The 20-year-old is a suspect in the brutal murder of her British roommate, Meredith Kercher, and her family is caught in a nightmare 6,000 miles from their hometown of Seattle.

Curt Knox and Edda Mellas only can see their daughter for an hour twice a week in an Italian prison.

"20/20" traveled to Perugia to investigate the side of story people haven't heard, and Knox's parents and 19-year-old sister, Deanna Knox, are speaking publicly for the first time in an exclusive interview with "20/20" co-anchor Elizabeth Vargas.

In her prison diary, Knox writes, "I know I am innocent. This is light enough. I may be in prison for a crime I didn't commit, but the truth is out there, and I wait day by day, for it to be discovered. I am innocent and so I will be free. I will have freedom." (Click here to read a page of Knox's prison diary).

Knox's parents divorced when she was a toddler, but they raised their two daughters together. They shared the pride when Knox made the Dean's List at the University of Washington, and the financial concerns when she yearned to spend her junior year abroad.

"We basically told her that, you know, here's how much we have available, and she said, 'Well, I can make up the rest,'" said Curt Knox.

According to Deanna Knox, her sister "never went out. She stayed home, studied and worked, and that's all she did, just so she could afford to go [abroad]." Two years, countless jobs and $7,000 later, Knox had made her dream a reality.

Perugia is an ancient city two hours north of Rome, known mostly today for its chocolates and its universities, which attracts 40,000 student each year from all over the world.

In August 2007, Deanna Knox accompanied her sister on her first visit to Perugia to find a place to live. They settled on a cottage overlooking the Umbrian valley that Knox would eventually share with two Italian women and Kercher, who also came to Perugia from England to fulfill her dream of studying abroad.

Knox's parents say that their daughter and her roommate got along well.

"Everything seemed to be meshing just fine," said Curt Knox. "I got to hear about [how] her and Meredith spent a bunch of time at this big chocolate festival. And she said, 'Yeah, we had the best time.'"

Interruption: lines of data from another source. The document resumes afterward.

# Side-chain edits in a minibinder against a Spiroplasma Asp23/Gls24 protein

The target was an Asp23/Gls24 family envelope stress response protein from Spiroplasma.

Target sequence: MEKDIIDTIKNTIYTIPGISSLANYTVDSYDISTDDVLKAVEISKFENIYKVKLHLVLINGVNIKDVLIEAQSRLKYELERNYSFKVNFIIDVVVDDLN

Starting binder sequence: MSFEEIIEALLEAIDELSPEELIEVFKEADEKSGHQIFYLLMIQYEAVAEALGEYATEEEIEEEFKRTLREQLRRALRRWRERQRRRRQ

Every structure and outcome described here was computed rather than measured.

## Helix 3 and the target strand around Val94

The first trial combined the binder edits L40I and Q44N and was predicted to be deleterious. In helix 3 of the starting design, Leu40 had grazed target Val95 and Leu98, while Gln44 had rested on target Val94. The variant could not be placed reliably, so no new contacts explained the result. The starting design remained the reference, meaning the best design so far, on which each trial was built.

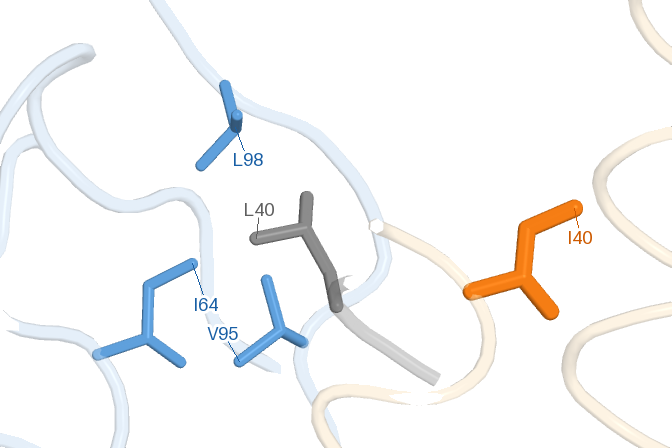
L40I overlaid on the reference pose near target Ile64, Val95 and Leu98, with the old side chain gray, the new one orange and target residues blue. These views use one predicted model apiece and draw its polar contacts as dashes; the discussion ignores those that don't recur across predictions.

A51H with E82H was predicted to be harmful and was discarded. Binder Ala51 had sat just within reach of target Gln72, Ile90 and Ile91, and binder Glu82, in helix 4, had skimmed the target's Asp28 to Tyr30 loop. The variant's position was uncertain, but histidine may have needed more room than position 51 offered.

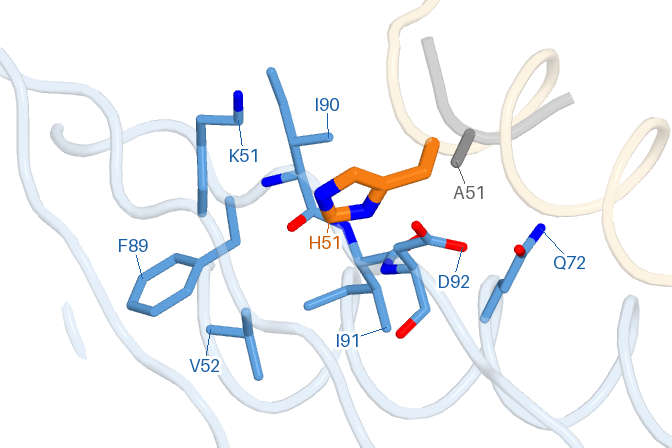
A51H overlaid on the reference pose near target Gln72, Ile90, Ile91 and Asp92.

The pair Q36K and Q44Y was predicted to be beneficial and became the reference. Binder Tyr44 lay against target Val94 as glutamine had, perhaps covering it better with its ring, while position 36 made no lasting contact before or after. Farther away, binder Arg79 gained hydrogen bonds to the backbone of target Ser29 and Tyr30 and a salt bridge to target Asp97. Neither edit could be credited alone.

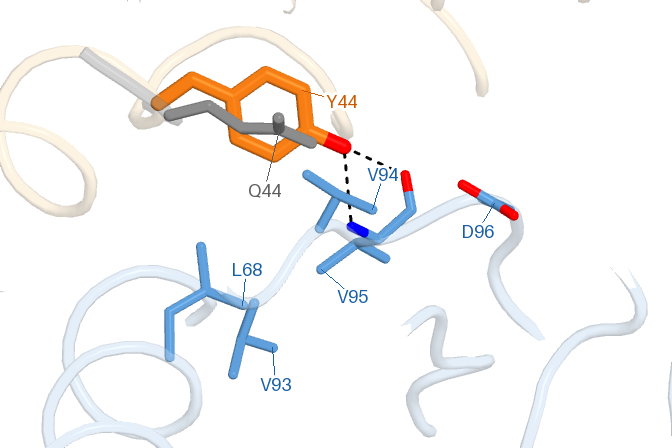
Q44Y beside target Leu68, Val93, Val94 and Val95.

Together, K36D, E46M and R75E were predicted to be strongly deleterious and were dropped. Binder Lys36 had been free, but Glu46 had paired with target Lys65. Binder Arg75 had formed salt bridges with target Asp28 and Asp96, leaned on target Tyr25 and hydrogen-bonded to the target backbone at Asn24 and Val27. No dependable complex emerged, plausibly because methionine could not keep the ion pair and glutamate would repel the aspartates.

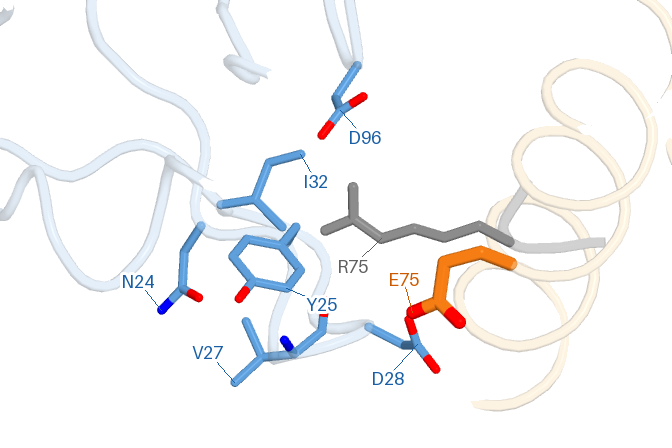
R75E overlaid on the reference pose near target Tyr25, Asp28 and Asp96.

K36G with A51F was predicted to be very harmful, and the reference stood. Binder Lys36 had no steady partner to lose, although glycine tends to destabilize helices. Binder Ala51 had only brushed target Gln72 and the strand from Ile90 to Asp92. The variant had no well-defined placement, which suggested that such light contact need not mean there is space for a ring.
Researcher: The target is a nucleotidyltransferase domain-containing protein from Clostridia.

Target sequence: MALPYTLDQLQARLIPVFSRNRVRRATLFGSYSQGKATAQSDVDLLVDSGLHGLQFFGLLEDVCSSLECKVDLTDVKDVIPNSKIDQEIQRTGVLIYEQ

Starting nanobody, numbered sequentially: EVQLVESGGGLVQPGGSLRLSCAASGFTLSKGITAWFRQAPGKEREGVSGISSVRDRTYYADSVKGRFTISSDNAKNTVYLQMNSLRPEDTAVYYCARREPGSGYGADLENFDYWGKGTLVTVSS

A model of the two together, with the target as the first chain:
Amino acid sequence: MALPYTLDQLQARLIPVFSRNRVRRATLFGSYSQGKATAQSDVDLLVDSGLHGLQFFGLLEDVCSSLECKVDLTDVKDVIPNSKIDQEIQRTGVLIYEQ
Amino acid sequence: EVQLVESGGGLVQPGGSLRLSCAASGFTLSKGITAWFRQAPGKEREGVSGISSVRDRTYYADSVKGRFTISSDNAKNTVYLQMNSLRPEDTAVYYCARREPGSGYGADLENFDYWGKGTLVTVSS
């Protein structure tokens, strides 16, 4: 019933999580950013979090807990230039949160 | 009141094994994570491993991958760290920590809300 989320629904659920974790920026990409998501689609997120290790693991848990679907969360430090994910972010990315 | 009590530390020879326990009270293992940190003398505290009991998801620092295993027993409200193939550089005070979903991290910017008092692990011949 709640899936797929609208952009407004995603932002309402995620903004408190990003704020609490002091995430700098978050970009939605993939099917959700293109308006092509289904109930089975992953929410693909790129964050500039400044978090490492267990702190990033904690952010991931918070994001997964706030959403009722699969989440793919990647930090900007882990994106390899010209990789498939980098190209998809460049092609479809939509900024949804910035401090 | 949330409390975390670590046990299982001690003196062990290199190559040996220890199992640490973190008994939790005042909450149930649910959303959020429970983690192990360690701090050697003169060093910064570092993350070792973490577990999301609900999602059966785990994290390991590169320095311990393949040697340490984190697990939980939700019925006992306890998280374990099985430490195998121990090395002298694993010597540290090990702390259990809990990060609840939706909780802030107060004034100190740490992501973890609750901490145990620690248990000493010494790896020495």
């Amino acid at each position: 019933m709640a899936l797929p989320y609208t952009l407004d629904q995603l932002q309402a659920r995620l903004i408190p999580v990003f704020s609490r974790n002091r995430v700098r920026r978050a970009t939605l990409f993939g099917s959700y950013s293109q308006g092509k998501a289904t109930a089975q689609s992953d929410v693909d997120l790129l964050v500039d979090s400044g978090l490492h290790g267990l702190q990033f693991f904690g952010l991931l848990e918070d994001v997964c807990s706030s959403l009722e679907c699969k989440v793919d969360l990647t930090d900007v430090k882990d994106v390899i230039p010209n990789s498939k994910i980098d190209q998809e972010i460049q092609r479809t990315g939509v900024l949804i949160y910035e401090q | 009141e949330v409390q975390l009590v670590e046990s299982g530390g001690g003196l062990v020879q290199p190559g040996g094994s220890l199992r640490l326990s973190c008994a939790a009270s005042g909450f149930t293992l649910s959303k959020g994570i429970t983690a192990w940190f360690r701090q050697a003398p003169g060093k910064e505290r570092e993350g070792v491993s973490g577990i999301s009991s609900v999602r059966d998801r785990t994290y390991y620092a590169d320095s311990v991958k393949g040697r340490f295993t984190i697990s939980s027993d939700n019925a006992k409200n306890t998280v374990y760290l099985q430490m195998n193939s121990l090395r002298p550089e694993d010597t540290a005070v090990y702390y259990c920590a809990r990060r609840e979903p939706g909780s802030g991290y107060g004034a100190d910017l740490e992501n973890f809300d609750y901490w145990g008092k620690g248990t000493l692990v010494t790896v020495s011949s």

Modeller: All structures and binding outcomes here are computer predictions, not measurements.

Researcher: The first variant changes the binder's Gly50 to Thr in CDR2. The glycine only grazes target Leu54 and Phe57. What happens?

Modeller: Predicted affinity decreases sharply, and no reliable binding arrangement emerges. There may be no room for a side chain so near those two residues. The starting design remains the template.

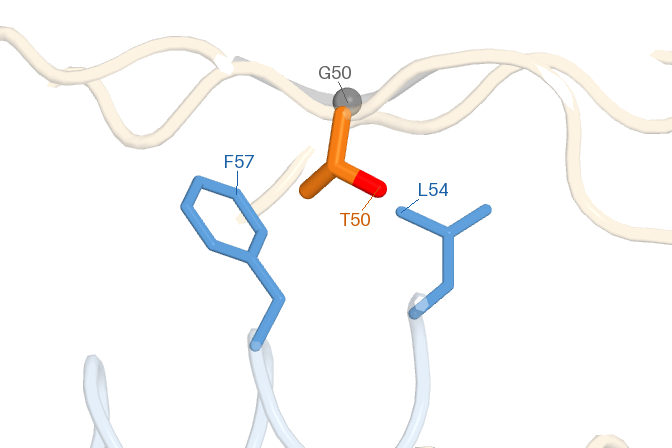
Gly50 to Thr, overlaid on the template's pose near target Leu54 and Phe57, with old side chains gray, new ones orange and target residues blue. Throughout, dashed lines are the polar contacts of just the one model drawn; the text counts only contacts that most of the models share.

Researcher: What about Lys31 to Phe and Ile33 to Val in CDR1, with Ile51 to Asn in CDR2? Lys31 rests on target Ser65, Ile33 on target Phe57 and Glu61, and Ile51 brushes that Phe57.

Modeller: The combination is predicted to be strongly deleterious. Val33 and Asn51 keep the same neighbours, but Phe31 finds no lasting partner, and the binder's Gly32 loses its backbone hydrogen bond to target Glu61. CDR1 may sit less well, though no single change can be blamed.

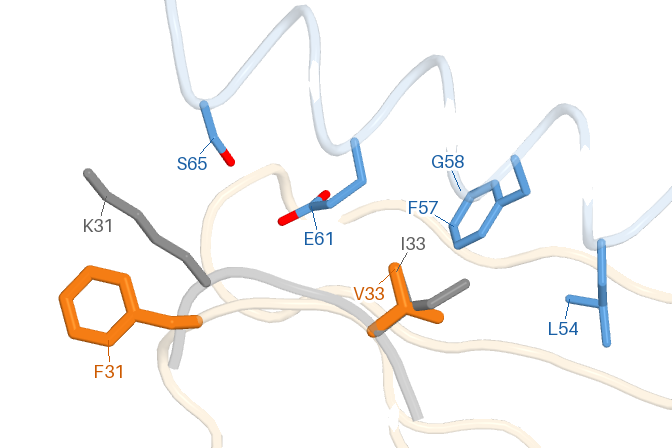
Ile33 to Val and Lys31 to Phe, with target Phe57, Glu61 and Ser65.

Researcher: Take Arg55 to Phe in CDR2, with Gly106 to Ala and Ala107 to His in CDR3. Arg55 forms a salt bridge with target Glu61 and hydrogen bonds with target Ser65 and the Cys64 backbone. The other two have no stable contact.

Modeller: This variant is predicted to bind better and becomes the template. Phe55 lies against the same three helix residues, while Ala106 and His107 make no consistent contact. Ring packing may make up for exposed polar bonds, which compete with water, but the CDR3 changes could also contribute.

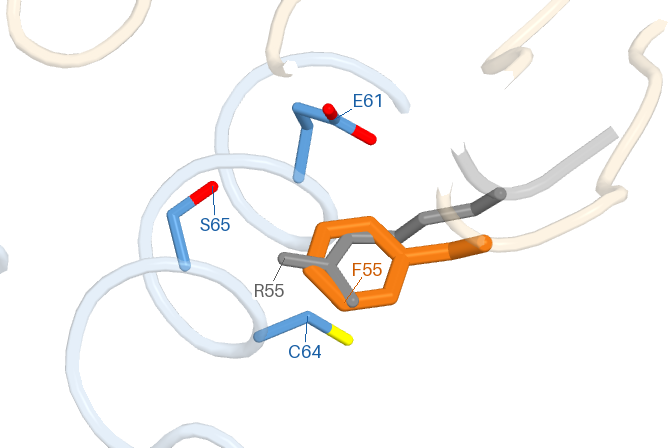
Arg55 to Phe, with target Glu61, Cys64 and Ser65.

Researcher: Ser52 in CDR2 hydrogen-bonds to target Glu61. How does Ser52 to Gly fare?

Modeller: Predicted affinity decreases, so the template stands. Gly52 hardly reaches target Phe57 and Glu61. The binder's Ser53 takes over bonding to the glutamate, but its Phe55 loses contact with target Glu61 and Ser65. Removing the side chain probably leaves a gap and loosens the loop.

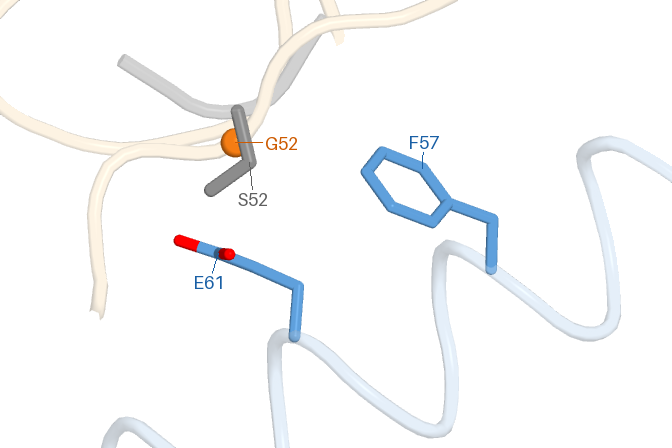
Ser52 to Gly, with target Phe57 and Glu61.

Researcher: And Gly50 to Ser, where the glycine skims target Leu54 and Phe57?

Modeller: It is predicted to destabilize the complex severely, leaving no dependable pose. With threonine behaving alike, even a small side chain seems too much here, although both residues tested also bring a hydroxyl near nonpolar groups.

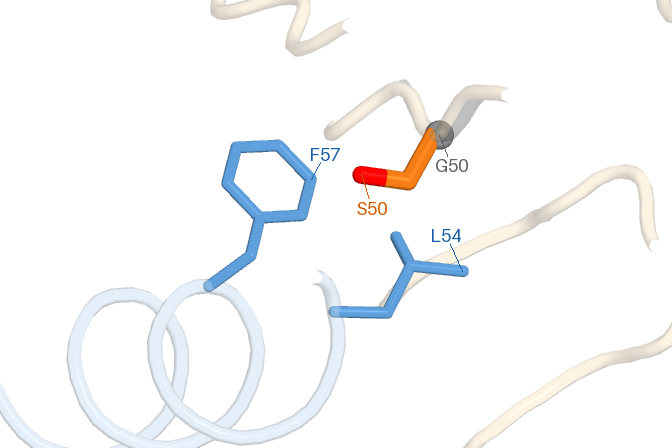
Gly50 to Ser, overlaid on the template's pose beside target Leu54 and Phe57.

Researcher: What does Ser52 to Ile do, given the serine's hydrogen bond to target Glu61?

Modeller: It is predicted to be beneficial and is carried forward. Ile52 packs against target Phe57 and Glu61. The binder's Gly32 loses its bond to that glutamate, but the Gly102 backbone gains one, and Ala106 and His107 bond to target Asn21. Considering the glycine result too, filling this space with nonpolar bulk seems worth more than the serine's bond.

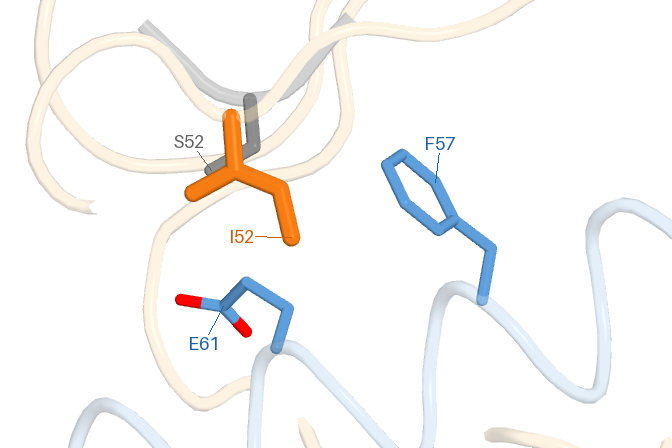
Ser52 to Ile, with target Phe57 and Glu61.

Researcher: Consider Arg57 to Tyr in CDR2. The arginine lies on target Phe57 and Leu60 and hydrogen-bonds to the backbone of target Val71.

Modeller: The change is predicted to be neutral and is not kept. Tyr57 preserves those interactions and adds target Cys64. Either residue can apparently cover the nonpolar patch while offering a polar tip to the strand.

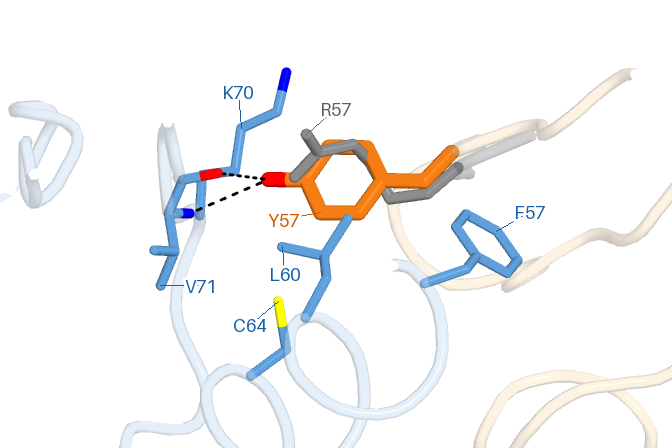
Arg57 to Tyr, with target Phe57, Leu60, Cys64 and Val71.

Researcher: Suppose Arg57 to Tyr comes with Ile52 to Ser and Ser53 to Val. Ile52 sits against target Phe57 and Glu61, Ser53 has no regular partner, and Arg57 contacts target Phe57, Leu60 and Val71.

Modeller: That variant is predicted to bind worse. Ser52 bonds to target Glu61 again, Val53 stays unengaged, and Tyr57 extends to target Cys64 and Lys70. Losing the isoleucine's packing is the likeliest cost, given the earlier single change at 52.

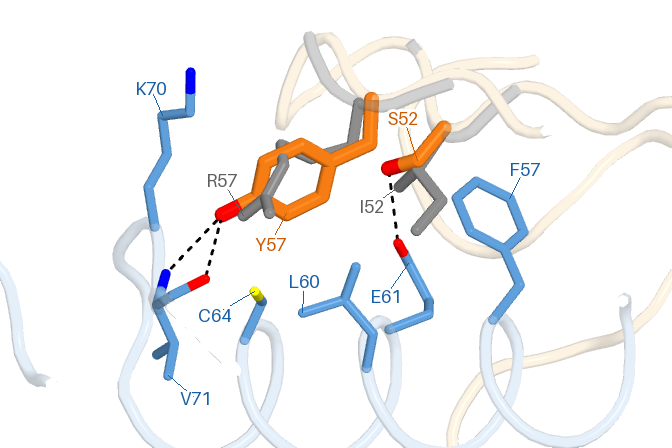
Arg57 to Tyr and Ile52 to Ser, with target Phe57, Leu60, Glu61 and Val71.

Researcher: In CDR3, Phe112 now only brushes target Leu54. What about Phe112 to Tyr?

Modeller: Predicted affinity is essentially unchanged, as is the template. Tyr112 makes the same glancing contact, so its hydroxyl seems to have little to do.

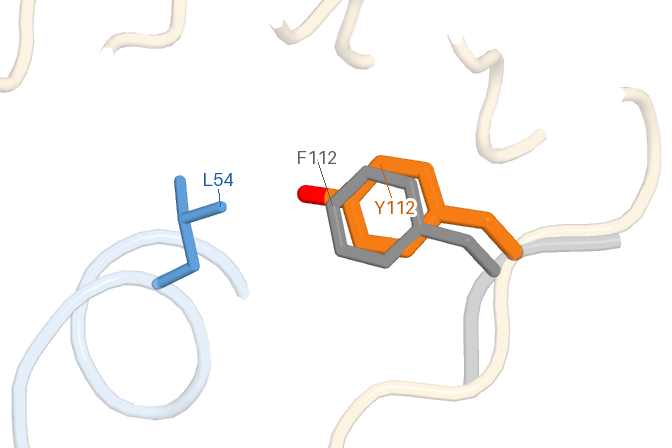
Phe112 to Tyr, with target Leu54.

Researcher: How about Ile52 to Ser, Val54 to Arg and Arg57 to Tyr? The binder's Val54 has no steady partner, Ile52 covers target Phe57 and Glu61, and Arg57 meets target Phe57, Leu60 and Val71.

"They got along great," said Mellas.

Some of Kercher's friends say that Knox got too involved in Perugia's lively social scene, that Kercher complained that her roommate partied too much and brought home too many boys. But Deanna Knox says that doesn't sound like her sister.

"I've seen a lot of people at college just lift a lid and just, I'm free, and go nuts. But Amanda definitely didn't do that. She did not go crazy with men in Italy at any time. I mean, she's a normal girl and she found a guy there, but she did not go crazy."

The guy was Rafaele Sollecito, an Italian engineering student Knox met at a classical music concert.

For Kercher, the experience abroad would take a horrific turn.

On the night of Nov. 1, Kercher went to a friend's house for dinner and then walked home alone. Some time later that night, Kercher was murdered in a brutal assault in her bedroom her throat was slit, she choked on her blood and she was left partially clothed, covered with a duvet.